WHAT IS REQUIRED: If a line in the data has the string "chain", please show it.

[Data records]

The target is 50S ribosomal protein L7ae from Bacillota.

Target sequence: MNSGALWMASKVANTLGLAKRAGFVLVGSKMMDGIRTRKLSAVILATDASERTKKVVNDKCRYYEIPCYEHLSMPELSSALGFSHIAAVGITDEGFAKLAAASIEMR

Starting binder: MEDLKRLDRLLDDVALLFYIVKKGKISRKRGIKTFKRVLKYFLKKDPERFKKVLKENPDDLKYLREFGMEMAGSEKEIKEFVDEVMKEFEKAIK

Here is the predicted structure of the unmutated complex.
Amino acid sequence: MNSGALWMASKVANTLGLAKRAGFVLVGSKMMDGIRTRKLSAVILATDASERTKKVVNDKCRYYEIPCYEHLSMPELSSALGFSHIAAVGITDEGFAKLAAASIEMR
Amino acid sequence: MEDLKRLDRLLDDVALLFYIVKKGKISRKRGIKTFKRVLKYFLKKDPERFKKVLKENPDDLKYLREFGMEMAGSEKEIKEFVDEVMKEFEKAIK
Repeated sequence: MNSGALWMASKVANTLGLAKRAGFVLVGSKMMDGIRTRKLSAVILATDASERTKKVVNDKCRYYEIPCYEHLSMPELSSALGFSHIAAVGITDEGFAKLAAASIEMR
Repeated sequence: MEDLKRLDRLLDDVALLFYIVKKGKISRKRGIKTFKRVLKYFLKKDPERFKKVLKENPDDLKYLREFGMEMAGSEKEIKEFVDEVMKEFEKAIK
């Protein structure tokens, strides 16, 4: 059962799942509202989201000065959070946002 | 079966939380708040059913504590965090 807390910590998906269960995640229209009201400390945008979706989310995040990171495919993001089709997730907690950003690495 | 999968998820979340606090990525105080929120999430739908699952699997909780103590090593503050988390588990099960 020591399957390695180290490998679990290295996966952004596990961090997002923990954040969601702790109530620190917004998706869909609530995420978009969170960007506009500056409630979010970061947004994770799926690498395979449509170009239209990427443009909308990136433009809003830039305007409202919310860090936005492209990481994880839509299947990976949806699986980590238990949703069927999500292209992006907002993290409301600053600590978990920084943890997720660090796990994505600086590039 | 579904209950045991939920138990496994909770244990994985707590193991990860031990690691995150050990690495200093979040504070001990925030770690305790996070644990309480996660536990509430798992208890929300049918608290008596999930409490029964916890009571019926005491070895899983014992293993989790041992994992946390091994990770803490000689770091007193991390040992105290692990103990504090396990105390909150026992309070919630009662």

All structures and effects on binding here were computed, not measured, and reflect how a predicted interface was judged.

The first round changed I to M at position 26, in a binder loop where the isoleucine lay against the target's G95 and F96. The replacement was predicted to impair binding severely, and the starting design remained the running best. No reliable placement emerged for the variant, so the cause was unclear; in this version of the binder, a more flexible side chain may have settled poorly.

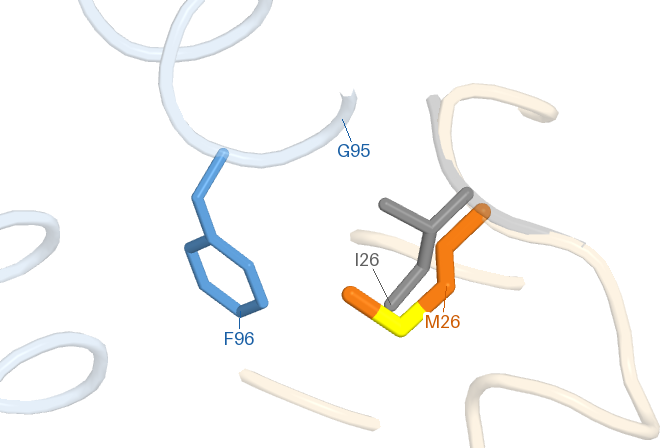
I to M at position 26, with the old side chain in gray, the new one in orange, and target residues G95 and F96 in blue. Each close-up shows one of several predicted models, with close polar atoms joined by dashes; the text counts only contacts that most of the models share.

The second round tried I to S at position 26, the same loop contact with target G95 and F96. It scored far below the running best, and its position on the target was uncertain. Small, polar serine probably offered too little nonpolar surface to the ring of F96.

TASK RESPONSE:
The first round changed I to M at position 26, in a binder loop where the isoleucine lay against the target's G95 and F96. The replacement was predicted to impair binding severely, and the starting design remained the running best. No reliable placement emerged for the variant, so the cause was unclear; in this version of the binder, a more flexible side chain may have settled poorly.
I to M at position 26, with the old side chain in gray, the new one in orange, and target residues G95 and F96 in blue. Each close-up shows one of several predicted models, with close polar atoms joined by dashes; the text counts only contacts that most of the models share.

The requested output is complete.